→ **DATA SUPPLIED**
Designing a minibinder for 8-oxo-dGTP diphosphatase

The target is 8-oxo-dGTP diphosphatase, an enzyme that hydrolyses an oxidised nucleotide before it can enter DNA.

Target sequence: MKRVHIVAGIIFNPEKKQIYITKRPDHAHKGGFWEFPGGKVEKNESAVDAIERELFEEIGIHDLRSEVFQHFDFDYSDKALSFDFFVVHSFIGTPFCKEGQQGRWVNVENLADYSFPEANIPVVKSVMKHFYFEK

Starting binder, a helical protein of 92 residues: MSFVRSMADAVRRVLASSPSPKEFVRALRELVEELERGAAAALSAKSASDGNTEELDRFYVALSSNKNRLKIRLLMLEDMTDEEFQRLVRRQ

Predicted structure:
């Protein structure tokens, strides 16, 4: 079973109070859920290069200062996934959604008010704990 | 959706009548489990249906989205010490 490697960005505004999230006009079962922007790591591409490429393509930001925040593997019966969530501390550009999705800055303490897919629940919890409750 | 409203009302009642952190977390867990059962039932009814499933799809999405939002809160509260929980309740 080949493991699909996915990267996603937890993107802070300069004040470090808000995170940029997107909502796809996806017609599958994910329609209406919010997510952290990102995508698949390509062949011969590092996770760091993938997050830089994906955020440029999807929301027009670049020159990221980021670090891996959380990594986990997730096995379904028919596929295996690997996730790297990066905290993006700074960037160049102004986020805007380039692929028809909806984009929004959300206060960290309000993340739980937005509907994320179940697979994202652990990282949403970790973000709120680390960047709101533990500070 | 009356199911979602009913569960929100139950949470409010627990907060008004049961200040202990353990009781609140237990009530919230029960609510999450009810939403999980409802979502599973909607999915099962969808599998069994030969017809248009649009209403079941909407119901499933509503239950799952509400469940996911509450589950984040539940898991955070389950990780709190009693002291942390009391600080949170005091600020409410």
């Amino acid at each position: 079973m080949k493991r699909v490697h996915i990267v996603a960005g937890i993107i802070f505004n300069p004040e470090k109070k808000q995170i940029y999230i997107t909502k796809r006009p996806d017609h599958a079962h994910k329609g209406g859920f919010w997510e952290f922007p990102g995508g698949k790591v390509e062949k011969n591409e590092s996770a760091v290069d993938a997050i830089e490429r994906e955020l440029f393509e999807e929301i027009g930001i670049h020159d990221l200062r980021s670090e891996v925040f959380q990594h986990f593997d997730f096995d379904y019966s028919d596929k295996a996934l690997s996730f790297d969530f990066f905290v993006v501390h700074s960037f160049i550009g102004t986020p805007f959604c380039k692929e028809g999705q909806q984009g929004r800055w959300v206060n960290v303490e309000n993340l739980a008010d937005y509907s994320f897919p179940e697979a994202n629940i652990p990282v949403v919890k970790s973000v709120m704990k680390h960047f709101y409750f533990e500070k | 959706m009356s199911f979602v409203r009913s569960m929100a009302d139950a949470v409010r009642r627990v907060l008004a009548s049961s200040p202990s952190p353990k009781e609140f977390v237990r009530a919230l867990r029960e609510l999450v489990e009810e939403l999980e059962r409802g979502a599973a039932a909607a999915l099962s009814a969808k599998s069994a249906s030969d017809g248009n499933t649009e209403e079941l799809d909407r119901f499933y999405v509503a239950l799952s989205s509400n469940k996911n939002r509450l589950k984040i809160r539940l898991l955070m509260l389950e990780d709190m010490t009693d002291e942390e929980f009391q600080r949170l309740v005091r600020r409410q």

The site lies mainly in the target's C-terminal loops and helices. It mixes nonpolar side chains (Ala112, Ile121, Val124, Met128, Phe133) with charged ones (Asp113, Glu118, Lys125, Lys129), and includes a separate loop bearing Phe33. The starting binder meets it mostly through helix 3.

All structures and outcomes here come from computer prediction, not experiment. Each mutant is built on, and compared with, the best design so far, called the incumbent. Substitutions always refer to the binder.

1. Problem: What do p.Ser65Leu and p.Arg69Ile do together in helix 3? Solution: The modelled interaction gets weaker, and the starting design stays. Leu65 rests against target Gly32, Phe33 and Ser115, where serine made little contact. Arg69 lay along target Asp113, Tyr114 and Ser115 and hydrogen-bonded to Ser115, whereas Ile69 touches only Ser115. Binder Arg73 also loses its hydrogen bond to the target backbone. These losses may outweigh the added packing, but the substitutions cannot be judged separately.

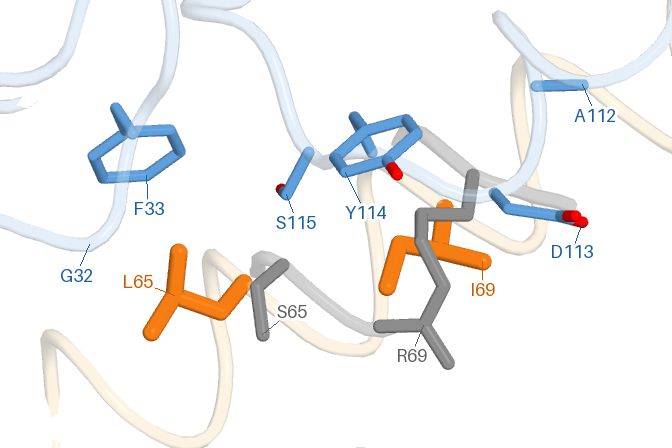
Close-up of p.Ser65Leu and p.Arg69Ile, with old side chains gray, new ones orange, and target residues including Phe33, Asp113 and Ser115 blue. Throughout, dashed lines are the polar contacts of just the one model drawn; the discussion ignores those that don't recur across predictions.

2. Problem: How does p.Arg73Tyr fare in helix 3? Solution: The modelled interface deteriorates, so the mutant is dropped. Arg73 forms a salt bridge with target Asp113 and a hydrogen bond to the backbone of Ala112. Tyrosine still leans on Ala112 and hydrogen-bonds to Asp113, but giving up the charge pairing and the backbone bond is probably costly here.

→ **THE TASK**
Using the entries above, reproduce word for word only the lines from the one that contains "All structures and" to the one that contains "Close-up of p.Ser65Leu", both ends included, and drop every picture.

→ **TASK SOLUTION**
All structures and outcomes here come from computer prediction, not experiment. Each mutant is built on, and compared with, the best design so far, called the incumbent. Substitutions always refer to the binder.

1. Problem: What do p.Ser65Leu and p.Arg69Ile do together in helix 3? Solution: The modelled interaction gets weaker, and the starting design stays. Leu65 rests against target Gly32, Phe33 and Ser115, where serine made little contact. Arg69 lay along target Asp113, Tyr114 and Ser115 and hydrogen-bonded to Ser115, whereas Ile69 touches only Ser115. Binder Arg73 also loses its hydrogen bond to the target backbone. These losses may outweigh the added packing, but the substitutions cannot be judged separately.

Close-up of p.Ser65Leu and p.Arg69Ile, with old side chains gray, new ones orange, and target residues including Phe33, Asp113 and Ser115 blue. Throughout, dashed lines are the polar contacts of just the one model drawn; the discussion ignores those that don't recur across predictions.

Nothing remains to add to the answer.